There are however fresh jitters for investors, landlords and agents in the looming possibility of an even bigger threat to their property portfolio – in the shape of Jeremy Corbyn.

While the property industry as a whole saw a sharp slowdown ahead of the original 29 March Brexit deadline, the high number of mortgage approvals (April had the highest since February 2017) would suggest the market is still resilient despite the ‘long-standing threat of a Corbyn government’.

Labour under Corbyn is a form that hasn’t been around since the 1970s and have been signalling the changes they would enforce should Labour return to government, most notably the control of house prices:

  • One of the proposals is for Bank of England to issue a ‘house price growth guide’ similar to the one for inflation, which will be kept under review through the Bank’s Monetary Policy Committee. The control of mortgage lending will be a method of reducing house price growth if it exceeds any target figure introduced by Labour. While this isn’t official Labour policy it has been floated by the Shadow Housing Minister and has caused concern.
  • Labour could go one step further and introduce a cap in house price growth, in the same way the Bank of England is targeted to keep inflation at a certain level. In theory, a target could vary from region to region. Labour cites this as a bid to close the gap between property prices and average incomes.

Labour also wants to ‘put power in the hands of tenants’ with a £20million of funding for renters’ unions as announced by the shadow housing secretary Jon Healey at the last conference. The new renters’ unions would provide advice and representation for the 11.5 million private renters in the UK.

  • The idea is that the unions would mirror organisations such as the National Landlords Association (NLA), which represents the UK’s 30,000 private landlords. The NLA has welcomed the announcement on funding for renters’ unions, however adding that the unions should remain ‘politically neutral.’
  • Introduction of ‘indefinite’ tenancies to offer greater security to renters should only strike fear in rogue landlords. It should be welcomed by Build-to-Lend developers benefiting from longer commitments from tenants and will drive the growth of PRS segment of the market.
  • The Tenant Fees Act coming in to force this weekend (1st June) will end letting and other upfront fees, evidence that tenant welfare has taken importance by the Tories as well.

High Net Worth (HNW) individuals and overseas investors are more cautious on how Labour would tax wealth, income and inheritance and pose a far greater concern than the fallout from a hard Brexit.

A ‘Mansion Tax’ or limitations placed in property ownership will also be on the cards should Corbyn’s Labour come into power and HNW and Ultra-HNW individuals wouldn’t risk tying their wealth up in property, by nature, an immovable asset. However, the declining property prices and a weakened Pound will be attractive to overseas investors.

  • A much talked about Wealth tax is sure to encourage capital flight, inhibit investment and lead to the depreciation of the Stirling.
  • While the UHNW have the resources to move to lower tax jurisdictions and those with ‘non-dom’ status and substantial assets outside the UK would be well advised to settle them in an offshore trust.

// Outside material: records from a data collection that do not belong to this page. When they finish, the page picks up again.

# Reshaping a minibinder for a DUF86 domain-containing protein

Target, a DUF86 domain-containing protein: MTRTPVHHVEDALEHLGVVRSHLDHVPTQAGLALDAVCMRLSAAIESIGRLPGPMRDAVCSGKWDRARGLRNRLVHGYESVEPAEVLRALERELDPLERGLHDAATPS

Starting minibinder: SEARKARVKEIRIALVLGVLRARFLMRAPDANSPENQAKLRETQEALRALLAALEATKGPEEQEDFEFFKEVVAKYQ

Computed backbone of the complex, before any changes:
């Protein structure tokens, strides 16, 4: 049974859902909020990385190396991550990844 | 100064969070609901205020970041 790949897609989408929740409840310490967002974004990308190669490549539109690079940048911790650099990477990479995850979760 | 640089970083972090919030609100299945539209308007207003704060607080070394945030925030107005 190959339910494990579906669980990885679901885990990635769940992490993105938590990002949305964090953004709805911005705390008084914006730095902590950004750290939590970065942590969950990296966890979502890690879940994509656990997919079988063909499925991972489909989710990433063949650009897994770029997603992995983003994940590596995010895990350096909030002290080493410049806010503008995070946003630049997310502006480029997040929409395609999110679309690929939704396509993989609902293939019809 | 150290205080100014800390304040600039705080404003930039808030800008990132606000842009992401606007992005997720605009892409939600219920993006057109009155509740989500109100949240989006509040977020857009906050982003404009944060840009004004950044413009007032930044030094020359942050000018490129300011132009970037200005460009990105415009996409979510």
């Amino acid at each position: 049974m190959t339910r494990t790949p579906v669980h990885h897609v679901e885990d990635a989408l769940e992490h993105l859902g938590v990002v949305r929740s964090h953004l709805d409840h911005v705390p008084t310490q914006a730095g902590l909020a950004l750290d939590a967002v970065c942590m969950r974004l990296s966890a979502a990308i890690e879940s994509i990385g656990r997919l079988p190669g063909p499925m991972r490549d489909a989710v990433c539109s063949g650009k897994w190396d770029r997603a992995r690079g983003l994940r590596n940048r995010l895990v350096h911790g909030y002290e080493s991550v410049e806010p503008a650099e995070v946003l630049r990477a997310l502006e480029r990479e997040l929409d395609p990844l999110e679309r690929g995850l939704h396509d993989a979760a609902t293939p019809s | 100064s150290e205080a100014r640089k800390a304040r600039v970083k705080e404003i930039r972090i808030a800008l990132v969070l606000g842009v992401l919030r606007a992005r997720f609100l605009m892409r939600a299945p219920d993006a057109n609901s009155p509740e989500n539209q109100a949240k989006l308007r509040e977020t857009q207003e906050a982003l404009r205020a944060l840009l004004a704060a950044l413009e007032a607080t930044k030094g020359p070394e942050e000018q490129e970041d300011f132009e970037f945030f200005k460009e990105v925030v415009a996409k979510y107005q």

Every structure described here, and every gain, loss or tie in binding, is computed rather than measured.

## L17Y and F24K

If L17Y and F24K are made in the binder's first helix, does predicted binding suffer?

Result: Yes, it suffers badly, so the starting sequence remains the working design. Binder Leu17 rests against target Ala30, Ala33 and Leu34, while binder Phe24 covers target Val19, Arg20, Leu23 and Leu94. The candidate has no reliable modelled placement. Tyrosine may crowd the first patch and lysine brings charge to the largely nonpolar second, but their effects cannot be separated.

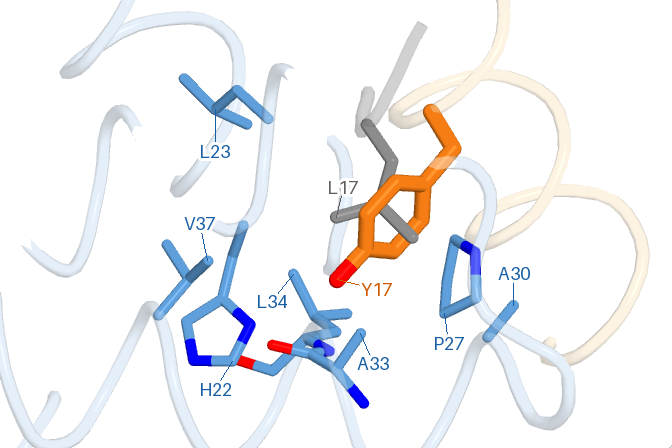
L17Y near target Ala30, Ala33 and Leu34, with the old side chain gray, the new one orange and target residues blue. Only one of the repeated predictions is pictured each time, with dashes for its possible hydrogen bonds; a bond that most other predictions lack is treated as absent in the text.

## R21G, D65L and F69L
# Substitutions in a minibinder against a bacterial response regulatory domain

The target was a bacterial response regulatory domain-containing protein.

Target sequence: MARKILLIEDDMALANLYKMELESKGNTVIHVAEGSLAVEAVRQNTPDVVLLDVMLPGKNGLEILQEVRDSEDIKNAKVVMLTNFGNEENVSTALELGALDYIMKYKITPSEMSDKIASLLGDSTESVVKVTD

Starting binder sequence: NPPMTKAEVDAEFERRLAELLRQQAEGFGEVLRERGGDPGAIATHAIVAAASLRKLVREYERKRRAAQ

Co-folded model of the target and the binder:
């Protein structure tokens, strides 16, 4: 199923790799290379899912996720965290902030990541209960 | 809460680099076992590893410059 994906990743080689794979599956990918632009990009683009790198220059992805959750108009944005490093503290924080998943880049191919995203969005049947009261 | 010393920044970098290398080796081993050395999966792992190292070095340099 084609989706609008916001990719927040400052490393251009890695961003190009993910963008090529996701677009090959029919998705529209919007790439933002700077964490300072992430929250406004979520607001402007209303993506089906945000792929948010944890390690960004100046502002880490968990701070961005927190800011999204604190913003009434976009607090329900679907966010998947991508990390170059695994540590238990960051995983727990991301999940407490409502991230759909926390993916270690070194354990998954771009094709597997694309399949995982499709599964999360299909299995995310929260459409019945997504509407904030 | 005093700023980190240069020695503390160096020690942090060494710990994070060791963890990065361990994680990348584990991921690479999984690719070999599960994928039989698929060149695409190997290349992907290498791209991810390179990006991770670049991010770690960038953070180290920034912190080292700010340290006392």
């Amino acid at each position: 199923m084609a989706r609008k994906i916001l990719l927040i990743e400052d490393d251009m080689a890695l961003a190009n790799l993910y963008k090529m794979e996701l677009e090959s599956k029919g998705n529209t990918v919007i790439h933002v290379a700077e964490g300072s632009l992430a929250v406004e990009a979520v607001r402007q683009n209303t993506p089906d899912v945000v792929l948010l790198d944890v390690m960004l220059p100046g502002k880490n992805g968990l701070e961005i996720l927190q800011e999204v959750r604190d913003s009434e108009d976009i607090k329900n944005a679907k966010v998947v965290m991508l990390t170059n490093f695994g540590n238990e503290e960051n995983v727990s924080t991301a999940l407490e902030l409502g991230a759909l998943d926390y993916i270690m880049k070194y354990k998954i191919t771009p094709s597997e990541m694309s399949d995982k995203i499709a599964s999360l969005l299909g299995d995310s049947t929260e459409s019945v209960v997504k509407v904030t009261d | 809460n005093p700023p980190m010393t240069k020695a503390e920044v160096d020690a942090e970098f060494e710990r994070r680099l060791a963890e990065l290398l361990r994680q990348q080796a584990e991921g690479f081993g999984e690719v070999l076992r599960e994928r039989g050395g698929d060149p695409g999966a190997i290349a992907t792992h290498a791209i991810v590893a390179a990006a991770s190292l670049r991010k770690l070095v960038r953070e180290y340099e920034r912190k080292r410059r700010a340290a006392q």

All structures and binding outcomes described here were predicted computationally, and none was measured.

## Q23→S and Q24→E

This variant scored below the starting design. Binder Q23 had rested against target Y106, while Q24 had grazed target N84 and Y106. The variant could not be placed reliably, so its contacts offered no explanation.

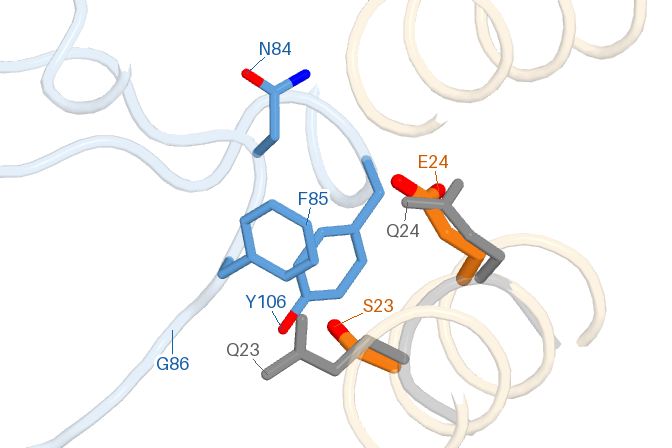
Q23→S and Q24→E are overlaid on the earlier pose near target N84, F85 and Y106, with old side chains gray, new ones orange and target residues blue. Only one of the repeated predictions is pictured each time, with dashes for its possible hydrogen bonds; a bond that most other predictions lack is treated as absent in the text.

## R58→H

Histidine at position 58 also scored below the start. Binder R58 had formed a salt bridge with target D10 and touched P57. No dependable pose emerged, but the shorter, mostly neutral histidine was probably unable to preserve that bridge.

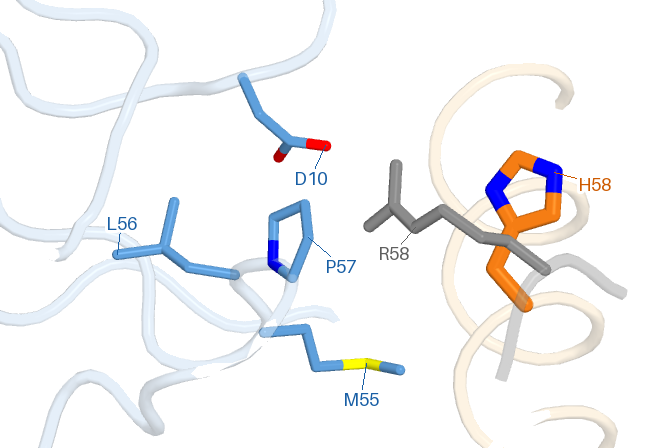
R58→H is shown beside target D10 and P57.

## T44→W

Perhaps it may yet be a case of ‘the bark being worse than the bite’, as Jeremy Corbyn is unlikely to command a parliamentary majority and will inherit an economy that would need to attract and retain wealth. Without a clear majority, Corbyn may have to park his more radical taxation and redistribution policies, instead working with his own moderate MPs and those in other parties to increase investment in infrastructure, research and development, and education.

It’s been said that ‘the tax tail should not wag the dog’, and it would hold water in times of political uncertainty as well.